At this point, I would shoot straight with him. Everything that you describe will only get worse as his body is under constant stress. Let's add the fact that there is stress that you don't see. The heart is stressed as is the circulatory system when blood sugars are high. The kidneys are stressed.

He needs to take a hard look at his priorities. Once you get in the habit of taking care of yourself it becomes exactly that... A habit. Good luck to both of you

jtu91952
09-28-2004, 09:48 PM
I totally agree with Mindy. I was that person with the high sugars for yrs. I was in denial for the first five yrs and then for five more yrs i just didn't care.
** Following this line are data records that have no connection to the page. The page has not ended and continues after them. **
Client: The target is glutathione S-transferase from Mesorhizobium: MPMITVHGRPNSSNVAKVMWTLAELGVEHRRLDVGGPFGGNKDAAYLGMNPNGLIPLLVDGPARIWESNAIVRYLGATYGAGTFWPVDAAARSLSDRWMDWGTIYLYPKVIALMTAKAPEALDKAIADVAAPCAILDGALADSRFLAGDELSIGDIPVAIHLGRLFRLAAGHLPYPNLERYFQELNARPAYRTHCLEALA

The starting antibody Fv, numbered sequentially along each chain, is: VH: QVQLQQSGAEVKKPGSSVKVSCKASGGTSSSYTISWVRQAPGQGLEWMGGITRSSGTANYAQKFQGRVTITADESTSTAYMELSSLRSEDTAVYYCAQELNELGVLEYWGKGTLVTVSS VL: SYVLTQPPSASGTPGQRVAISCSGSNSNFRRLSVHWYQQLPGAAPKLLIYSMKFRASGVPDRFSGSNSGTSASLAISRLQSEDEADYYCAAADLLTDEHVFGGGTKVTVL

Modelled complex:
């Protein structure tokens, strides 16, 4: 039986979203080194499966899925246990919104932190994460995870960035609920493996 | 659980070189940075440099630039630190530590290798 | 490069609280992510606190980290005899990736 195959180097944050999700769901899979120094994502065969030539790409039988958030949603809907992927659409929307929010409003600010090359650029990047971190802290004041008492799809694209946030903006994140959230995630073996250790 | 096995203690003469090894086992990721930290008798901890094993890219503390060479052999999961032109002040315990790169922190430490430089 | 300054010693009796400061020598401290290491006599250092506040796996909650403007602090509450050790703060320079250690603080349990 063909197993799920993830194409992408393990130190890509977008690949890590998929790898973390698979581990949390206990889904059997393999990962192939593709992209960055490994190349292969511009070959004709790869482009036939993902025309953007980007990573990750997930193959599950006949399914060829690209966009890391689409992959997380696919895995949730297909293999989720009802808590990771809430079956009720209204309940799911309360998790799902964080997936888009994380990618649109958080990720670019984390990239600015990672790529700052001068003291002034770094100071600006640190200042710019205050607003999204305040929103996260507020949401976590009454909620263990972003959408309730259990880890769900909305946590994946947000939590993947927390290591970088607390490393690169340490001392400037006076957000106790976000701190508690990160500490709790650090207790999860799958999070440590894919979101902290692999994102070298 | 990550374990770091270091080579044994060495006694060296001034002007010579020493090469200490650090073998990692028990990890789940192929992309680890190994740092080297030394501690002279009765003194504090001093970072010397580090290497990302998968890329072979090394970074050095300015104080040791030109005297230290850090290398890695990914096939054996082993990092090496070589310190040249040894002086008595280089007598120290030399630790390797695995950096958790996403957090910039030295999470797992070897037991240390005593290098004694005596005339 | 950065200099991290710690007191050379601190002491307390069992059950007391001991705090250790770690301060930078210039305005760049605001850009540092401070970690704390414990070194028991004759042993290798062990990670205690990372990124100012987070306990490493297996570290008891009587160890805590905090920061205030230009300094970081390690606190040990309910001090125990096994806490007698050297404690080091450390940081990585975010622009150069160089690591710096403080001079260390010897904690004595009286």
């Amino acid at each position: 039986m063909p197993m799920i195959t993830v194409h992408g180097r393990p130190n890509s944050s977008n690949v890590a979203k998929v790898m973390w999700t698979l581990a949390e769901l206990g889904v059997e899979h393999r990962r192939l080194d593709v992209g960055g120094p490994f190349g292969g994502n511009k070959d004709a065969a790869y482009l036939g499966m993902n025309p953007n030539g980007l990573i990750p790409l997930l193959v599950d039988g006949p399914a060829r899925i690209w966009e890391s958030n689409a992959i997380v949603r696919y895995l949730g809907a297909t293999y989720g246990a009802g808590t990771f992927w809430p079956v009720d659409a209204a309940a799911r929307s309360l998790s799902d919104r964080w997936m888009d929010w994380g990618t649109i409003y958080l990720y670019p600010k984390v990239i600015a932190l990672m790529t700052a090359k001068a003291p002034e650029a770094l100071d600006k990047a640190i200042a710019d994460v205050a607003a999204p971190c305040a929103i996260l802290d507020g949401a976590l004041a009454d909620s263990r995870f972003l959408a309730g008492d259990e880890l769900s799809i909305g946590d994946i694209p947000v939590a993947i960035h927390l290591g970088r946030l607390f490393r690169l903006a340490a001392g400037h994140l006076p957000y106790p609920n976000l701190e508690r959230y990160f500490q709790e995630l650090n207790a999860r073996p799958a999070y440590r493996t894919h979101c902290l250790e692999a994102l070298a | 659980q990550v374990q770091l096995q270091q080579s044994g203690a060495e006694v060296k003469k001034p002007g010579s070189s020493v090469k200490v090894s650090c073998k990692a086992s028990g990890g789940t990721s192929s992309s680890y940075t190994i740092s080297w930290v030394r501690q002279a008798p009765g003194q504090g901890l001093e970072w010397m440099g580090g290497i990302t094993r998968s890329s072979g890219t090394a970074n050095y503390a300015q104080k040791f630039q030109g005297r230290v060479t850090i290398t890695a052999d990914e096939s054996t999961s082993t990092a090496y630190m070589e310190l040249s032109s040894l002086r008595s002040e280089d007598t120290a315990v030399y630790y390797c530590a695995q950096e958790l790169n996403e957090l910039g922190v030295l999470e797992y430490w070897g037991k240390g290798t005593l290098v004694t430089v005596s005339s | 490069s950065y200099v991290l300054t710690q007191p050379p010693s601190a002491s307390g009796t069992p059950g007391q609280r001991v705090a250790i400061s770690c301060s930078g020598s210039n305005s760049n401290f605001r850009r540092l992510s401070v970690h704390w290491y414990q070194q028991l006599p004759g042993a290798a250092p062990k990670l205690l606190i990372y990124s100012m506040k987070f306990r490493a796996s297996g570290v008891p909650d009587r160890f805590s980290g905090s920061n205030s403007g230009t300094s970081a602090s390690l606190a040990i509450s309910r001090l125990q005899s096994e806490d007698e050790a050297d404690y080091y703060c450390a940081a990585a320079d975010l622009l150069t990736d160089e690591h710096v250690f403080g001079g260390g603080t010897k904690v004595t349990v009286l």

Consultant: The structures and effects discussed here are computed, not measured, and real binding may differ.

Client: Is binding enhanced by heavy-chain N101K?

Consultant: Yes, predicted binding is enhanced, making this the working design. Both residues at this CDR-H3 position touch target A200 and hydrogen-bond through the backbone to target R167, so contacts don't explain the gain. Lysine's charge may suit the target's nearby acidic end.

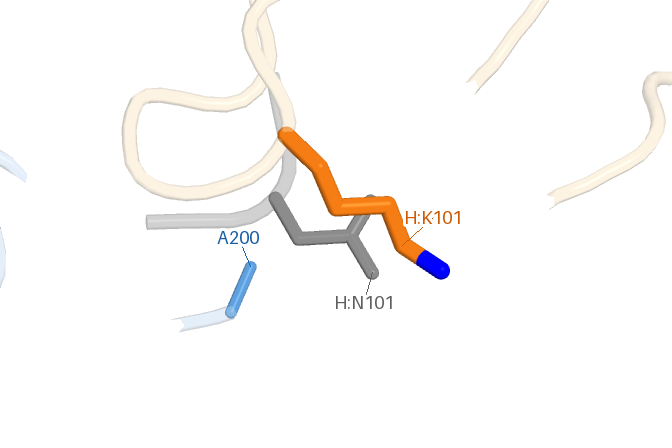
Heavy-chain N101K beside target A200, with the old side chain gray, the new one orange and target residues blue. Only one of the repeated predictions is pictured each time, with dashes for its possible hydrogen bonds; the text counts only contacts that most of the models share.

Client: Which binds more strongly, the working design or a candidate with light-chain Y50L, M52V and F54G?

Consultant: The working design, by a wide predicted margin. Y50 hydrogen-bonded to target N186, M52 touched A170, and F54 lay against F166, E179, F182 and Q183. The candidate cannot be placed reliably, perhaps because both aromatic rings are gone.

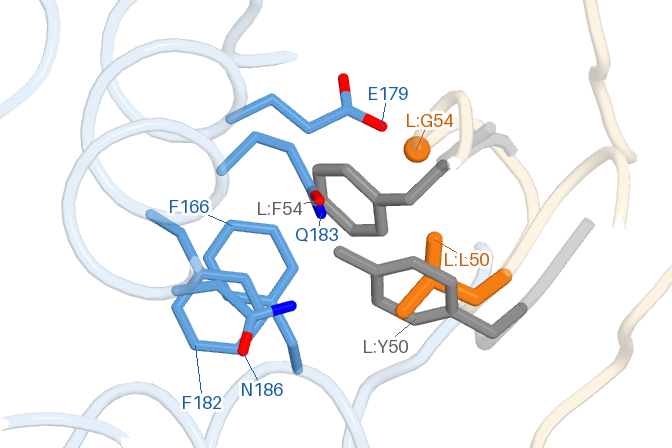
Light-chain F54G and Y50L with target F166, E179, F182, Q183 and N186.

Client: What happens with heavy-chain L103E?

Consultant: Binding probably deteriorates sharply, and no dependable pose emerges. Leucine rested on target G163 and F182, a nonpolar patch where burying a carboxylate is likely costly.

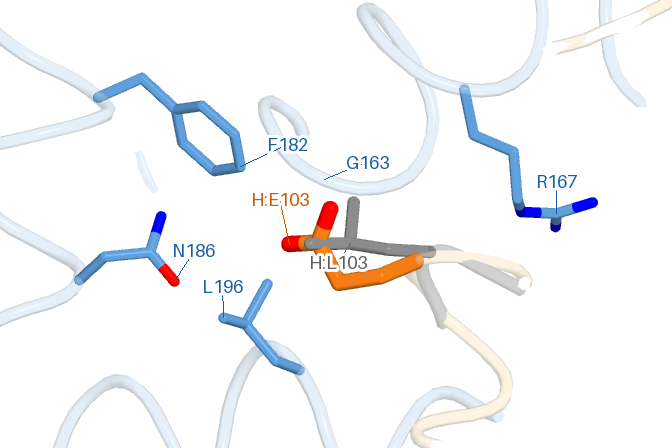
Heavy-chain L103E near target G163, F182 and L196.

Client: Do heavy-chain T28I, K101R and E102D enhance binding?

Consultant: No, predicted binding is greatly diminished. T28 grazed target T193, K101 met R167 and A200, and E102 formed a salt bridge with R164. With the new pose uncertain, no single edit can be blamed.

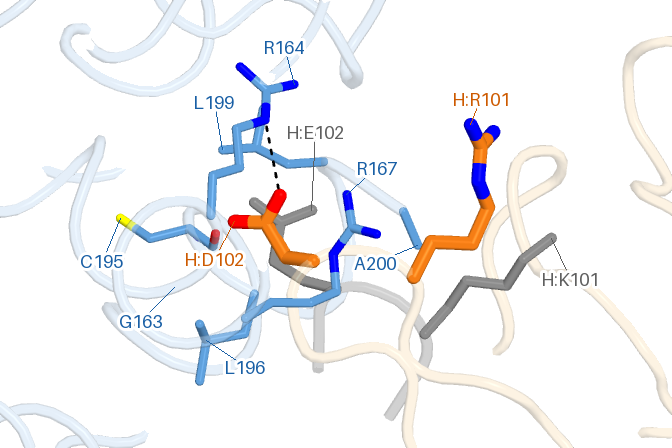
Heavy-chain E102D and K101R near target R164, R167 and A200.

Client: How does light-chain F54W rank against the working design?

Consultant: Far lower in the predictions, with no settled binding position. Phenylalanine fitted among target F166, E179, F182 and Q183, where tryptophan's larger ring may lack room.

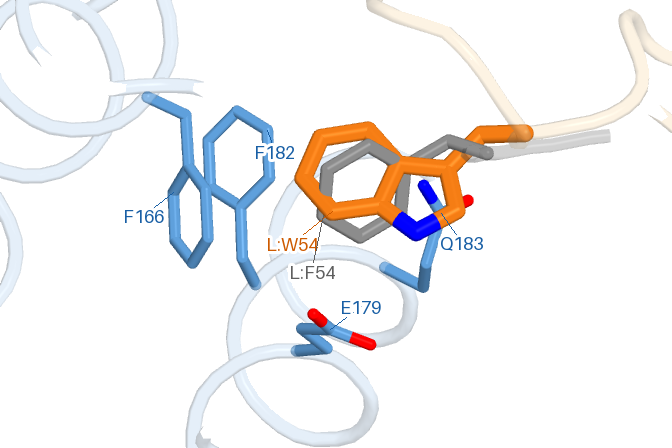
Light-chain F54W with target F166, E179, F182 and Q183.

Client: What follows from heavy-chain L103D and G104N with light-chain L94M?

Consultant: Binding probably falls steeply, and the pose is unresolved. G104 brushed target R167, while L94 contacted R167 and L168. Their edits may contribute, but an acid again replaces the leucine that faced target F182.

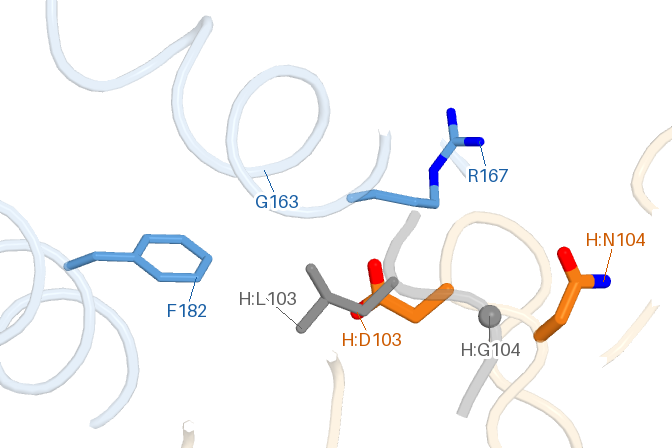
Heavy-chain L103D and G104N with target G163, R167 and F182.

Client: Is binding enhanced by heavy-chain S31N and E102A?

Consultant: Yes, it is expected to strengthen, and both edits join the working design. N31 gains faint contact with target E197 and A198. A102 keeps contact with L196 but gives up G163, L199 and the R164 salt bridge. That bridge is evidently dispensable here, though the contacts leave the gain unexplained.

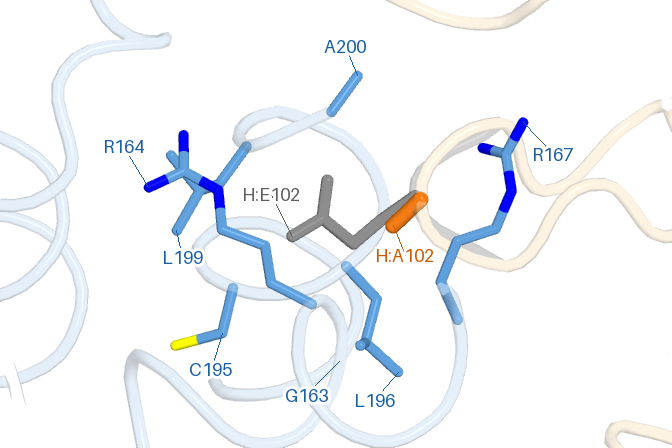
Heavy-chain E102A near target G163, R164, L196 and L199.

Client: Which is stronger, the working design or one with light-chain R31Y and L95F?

Two yrs ago i became aggressive in my own diabetic care. I try to walk 3 to 5 miles per day, strict high fiber diet and take my meds on time.

Because of my carelessness, i have suffered with circulatory problems and hpb and had two heart attacks. I am now taking this very seriously. I no longer have high glucose readings.

SamQKitty
09-28-2004, 10:11 PM
Ditto everything Mindy said. I'm also curious as to why his doctor "didn't want to keep him on shots." Are you sure it was the doctor and not your husband who didn't want the shots? If it was the doctor, and he knows how high your husband's blood sugars are running (and he should!), then I would find another doctor immediately.

Your husband should be seeing an endocrinologist, and he should probably have a c-peptide test done, even if he had one when first diagnosed. It's possible that he's a type 1 1/2, which is basically a slow-onset Type 1, and if so, the only thing that will control his blood glucose will be insulin. Even if he's a T2, at this point the illness has probably advanced to the stage where he needs insulin.

I believe I read somewhere that some (not necessarily all) of the complications he's experiencing might be partly reversed if he gets his blood sugar under control and keeps it there.

Ruth

Mark Munday
09-29-2004, 12:29 AM
I'm with Ruth on this. It is imperative that blood sugars are brought down into an acceptable range. Those very high blood sugars are doing enormous damage, much of which is not neccessary. With blood sugars like you describe, the medication is clearly not working.

The problem with drugs like metaglip is that they steadily flog the pancreas to death. And if he continues to use them, your husband will probably have to start taking shots anyway. The best way to to preserve whatever pancreas function is left, is to take some of the strain off it by at least starting on a basal insulin like Lantus.